PROMPT =
Transcribe word for word the lines below from the line with "Asparagine in place of Arg55, with" through the line with "Tyrosine in place of His30, which", ends included.

[Opening MATERIAL TO PROCESS section]

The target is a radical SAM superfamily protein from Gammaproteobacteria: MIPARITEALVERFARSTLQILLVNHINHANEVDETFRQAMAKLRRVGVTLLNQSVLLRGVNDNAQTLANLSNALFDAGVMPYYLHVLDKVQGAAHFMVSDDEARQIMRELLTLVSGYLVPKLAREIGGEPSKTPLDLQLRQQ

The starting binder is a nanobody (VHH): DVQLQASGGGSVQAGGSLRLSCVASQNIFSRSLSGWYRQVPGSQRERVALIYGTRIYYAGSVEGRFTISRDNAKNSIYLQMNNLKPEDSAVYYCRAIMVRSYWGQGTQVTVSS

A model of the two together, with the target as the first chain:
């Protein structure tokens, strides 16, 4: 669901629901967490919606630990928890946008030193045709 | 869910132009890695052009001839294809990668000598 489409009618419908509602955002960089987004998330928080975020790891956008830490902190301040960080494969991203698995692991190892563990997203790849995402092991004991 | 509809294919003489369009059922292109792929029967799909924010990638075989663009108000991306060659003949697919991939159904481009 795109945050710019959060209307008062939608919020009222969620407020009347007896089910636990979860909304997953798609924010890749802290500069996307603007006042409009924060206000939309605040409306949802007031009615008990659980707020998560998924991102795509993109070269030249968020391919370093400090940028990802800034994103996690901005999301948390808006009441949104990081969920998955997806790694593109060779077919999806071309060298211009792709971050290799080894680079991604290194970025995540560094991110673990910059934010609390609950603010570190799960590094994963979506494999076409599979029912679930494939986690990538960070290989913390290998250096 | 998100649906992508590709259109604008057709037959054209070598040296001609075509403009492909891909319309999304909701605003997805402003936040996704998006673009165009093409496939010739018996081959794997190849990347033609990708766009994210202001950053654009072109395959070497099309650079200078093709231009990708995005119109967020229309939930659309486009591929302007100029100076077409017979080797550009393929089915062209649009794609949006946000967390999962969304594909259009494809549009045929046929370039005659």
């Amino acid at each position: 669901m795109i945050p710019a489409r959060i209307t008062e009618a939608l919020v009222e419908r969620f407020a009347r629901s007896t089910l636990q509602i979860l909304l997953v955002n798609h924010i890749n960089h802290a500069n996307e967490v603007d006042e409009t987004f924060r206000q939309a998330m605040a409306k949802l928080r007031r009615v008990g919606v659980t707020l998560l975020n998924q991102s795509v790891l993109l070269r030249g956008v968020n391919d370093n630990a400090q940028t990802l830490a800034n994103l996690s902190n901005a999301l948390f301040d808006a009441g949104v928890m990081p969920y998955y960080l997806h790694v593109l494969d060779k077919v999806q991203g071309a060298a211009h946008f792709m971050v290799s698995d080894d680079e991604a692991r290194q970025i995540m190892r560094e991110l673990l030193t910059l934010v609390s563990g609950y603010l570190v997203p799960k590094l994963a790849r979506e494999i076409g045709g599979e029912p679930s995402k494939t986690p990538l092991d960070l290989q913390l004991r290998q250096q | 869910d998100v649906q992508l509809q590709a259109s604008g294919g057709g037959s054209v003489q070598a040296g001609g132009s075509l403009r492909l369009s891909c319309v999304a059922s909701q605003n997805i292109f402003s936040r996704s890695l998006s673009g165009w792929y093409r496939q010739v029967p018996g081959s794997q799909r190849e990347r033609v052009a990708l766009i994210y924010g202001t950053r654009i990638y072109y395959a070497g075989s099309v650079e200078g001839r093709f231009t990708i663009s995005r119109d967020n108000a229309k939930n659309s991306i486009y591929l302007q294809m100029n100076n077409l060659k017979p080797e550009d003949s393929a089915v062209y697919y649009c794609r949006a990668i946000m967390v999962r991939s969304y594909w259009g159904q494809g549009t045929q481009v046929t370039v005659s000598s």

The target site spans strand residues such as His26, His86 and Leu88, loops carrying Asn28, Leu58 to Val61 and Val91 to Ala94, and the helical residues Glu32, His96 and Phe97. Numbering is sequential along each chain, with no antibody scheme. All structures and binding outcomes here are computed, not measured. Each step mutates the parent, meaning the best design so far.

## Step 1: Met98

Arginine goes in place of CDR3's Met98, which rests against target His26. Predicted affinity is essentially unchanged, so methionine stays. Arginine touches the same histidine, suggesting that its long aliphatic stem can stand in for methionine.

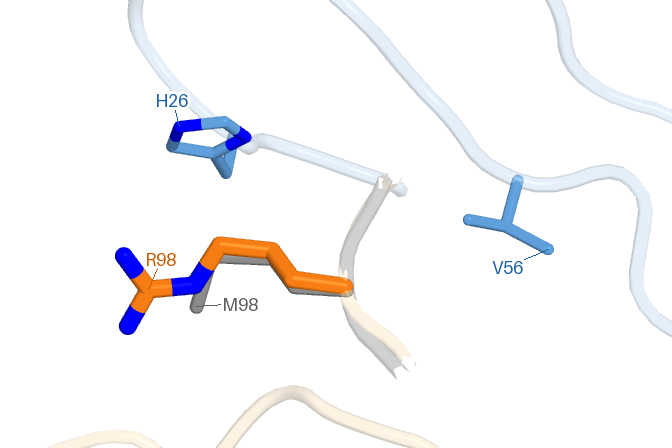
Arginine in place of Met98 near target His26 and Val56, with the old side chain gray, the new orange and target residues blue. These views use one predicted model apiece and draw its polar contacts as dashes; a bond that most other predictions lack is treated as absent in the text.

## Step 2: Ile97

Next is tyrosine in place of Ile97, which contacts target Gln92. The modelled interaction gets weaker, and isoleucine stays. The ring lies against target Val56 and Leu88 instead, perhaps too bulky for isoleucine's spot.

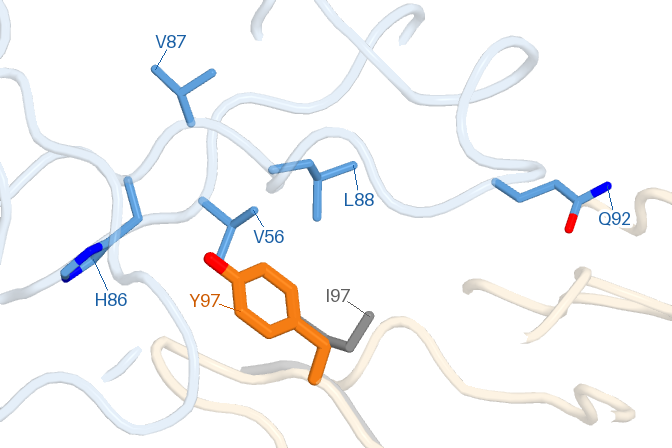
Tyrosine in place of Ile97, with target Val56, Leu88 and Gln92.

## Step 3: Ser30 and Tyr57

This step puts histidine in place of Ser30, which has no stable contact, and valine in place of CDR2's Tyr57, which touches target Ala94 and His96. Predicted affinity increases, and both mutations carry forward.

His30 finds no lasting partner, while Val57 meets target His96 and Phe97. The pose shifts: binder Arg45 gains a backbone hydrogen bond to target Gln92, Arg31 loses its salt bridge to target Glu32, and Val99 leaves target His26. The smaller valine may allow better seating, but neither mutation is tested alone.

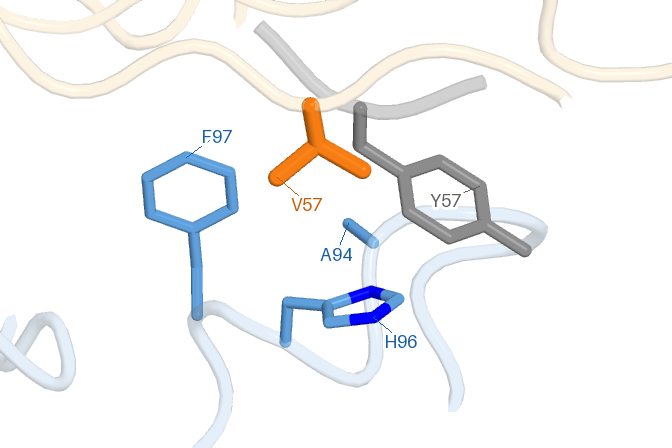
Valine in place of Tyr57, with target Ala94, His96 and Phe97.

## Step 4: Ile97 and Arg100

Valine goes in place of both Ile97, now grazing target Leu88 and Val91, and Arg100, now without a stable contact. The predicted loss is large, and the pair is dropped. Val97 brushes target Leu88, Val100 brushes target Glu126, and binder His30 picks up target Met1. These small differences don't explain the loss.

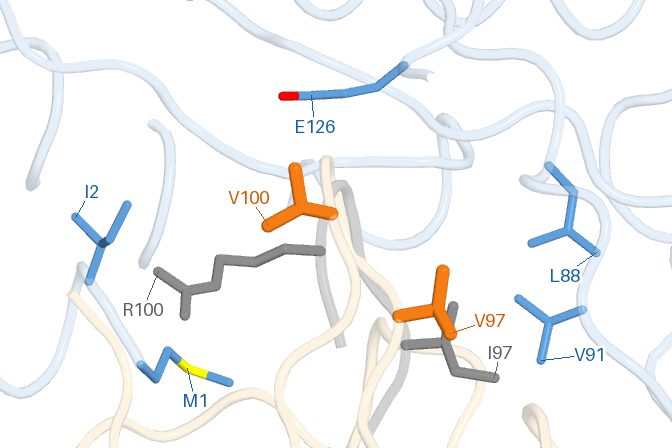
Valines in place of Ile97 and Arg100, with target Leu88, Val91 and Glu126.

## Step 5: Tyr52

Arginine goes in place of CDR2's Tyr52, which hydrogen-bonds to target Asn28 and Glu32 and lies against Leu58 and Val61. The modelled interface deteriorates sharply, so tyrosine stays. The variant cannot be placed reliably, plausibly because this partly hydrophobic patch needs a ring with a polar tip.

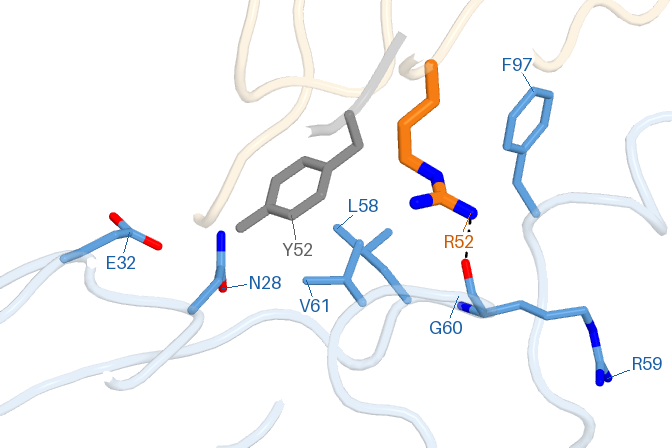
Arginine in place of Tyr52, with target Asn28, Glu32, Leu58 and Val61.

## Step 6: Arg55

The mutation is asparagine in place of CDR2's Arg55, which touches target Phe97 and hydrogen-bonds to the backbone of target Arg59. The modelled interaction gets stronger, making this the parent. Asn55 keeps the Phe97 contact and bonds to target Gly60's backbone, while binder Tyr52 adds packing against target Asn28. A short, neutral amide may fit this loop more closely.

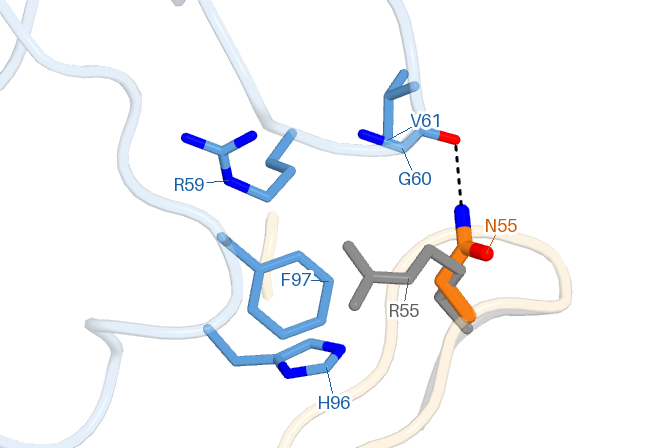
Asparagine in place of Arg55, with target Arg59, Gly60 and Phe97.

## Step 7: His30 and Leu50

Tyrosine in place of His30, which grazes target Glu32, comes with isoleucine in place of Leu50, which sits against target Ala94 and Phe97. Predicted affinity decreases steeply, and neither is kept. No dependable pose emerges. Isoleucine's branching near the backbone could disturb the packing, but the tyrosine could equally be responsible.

[Closing MATERIAL TO PROCESS section]
[Opening MATERIAL TO PROCESS section]

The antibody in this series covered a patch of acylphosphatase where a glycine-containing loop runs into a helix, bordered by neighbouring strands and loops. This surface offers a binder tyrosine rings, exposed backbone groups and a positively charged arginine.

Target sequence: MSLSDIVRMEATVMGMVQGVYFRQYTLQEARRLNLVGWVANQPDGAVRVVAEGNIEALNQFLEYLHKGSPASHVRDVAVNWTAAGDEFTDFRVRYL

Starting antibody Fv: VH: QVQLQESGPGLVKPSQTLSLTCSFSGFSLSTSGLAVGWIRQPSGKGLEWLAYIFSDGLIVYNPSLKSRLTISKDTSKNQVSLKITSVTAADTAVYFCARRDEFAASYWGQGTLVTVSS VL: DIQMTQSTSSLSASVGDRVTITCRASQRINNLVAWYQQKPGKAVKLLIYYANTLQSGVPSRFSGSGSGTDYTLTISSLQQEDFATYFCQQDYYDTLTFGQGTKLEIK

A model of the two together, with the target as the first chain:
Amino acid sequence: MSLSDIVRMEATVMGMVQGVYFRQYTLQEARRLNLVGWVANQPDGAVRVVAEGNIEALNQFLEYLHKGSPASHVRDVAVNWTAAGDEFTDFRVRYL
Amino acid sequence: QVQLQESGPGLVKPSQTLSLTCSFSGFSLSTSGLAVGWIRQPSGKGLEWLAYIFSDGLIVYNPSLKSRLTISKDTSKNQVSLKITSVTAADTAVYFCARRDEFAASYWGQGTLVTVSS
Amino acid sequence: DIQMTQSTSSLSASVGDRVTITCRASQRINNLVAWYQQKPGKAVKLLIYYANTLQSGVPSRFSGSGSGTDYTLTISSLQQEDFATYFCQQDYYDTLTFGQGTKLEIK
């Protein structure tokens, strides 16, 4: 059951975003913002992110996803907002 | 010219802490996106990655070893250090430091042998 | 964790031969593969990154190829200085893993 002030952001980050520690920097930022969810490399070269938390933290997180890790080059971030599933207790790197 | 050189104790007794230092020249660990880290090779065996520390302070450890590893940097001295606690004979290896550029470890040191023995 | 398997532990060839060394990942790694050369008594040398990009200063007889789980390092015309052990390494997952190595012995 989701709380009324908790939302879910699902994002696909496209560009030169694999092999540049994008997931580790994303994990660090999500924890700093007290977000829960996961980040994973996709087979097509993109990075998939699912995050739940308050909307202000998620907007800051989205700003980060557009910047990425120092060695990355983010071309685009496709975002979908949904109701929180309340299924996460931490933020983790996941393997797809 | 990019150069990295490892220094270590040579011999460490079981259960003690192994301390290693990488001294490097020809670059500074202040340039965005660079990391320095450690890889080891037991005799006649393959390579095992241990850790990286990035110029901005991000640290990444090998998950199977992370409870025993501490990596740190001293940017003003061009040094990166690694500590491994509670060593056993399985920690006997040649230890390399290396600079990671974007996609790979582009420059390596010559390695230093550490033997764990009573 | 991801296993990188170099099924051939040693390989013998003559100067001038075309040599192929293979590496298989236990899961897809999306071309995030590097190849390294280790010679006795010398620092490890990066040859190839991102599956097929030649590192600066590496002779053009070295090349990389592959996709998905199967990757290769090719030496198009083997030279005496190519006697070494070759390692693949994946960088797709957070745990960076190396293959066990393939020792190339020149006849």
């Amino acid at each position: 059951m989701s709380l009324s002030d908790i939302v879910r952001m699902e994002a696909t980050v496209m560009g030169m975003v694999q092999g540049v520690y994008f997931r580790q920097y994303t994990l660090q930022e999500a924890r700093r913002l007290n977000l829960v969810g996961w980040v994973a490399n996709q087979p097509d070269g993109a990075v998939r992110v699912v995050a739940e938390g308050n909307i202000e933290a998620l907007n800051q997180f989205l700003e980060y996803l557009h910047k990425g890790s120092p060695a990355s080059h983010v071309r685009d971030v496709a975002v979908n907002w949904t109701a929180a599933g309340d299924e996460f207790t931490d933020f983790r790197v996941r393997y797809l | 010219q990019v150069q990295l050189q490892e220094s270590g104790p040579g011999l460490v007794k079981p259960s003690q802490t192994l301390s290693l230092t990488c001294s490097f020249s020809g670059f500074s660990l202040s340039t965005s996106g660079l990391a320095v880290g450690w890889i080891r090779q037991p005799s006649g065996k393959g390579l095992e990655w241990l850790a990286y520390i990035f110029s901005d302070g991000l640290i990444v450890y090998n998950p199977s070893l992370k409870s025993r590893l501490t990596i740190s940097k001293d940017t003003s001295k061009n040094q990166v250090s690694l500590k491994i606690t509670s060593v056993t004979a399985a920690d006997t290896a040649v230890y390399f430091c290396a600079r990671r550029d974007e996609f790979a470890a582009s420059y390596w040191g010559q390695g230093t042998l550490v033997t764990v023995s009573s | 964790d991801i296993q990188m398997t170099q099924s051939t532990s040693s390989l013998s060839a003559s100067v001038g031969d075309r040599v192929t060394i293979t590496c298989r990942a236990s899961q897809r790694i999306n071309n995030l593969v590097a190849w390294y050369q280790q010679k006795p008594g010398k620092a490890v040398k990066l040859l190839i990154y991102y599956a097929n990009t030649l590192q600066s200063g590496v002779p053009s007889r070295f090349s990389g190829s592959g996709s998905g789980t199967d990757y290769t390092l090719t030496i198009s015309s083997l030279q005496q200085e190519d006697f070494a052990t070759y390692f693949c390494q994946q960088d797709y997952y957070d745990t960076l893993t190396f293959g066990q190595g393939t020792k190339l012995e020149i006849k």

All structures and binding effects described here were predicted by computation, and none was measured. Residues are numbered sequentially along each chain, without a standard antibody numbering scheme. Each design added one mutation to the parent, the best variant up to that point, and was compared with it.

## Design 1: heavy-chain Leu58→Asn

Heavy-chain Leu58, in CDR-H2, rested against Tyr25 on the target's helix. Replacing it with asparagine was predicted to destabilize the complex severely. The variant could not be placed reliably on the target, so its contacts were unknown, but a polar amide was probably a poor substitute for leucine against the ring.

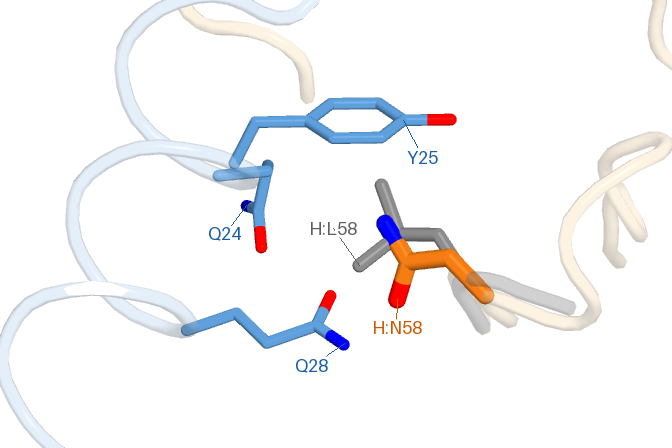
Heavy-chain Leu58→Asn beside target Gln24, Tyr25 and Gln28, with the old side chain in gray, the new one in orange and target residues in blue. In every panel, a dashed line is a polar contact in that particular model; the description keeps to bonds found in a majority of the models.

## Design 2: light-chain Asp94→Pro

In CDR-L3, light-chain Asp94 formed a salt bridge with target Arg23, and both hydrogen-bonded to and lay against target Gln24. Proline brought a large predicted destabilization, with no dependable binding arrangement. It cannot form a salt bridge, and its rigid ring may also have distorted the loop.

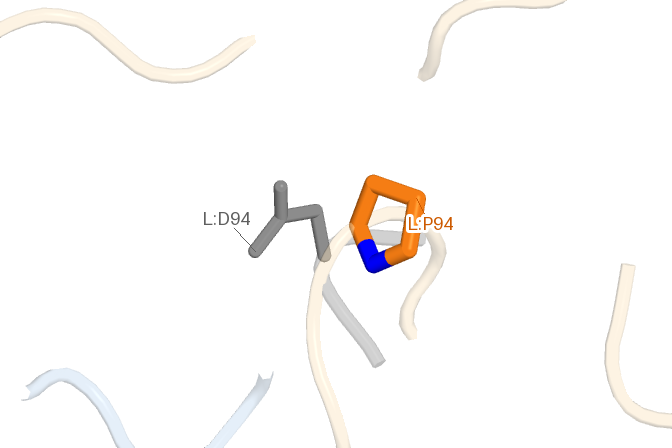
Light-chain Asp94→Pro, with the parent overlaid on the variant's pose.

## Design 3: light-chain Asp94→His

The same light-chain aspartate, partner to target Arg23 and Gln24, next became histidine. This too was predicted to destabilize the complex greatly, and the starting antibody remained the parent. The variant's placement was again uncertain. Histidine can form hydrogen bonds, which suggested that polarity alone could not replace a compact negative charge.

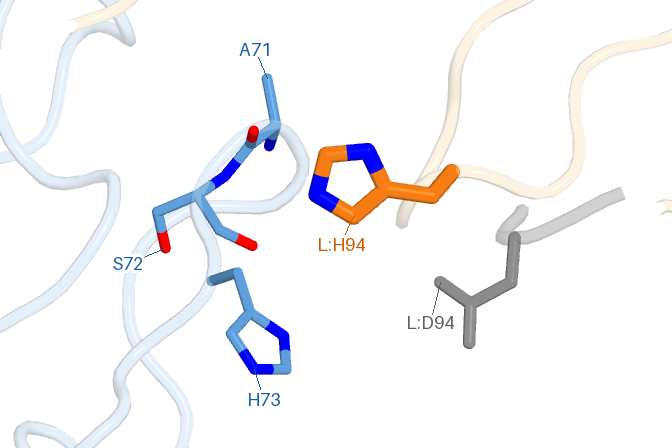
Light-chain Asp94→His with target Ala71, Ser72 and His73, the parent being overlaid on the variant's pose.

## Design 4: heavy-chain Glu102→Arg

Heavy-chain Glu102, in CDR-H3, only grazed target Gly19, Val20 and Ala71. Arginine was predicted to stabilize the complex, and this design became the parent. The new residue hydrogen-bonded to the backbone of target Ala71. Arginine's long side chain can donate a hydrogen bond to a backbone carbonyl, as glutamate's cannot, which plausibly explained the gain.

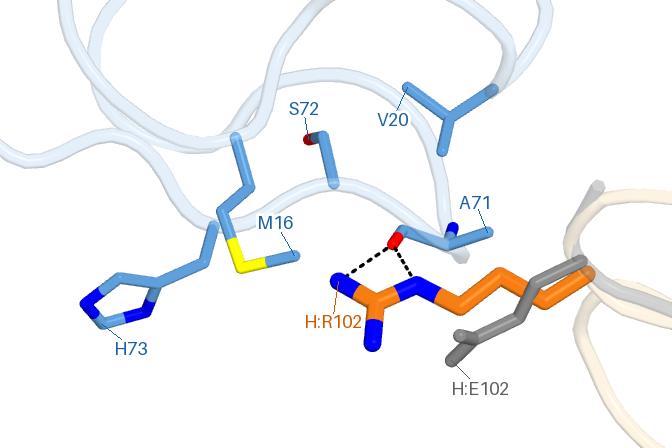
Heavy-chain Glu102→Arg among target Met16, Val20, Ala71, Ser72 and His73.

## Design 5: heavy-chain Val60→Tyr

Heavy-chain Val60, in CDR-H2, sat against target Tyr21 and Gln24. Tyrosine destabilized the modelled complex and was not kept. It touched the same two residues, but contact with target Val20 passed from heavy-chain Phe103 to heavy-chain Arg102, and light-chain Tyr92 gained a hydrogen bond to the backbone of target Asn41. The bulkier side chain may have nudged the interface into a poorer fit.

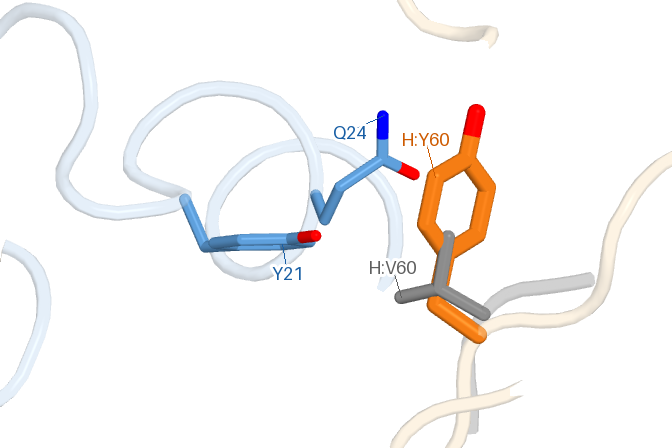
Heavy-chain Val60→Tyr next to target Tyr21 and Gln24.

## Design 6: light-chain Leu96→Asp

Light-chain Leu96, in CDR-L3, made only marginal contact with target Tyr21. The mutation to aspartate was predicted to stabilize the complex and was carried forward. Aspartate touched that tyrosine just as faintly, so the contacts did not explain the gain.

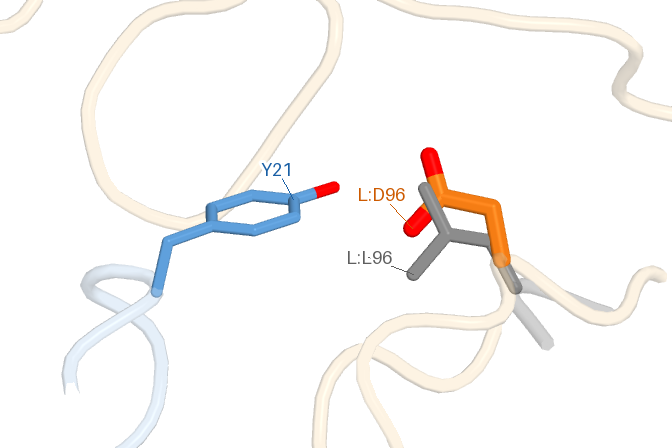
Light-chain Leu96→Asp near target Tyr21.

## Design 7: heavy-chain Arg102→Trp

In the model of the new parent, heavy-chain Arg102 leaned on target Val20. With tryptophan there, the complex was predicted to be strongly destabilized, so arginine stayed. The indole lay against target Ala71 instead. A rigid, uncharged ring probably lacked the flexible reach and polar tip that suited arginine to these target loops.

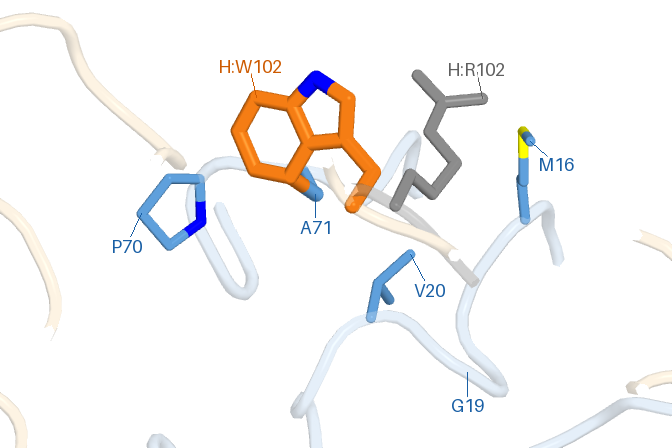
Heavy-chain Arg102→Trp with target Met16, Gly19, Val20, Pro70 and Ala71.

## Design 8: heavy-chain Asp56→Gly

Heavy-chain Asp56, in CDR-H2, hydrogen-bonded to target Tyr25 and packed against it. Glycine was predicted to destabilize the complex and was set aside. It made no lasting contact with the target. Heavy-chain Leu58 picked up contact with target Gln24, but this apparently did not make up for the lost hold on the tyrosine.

[Closing MATERIAL TO PROCESS section]

ANSWER TO THE PROBLEM =
Asparagine in place of Arg55, with target Arg59, Gly60 and Phe97.

## Step 7: His30 and Leu50

Tyrosine in place of His30, which grazes target Glu32, comes with isoleucine in place of Leu50, which sits against target Ala94 and Phe97. Predicted affinity decreases steeply, and neither is kept. No dependable pose emerges. Isoleucine's branching near the backbone could disturb the packing, but the tyrosine could equally be responsible.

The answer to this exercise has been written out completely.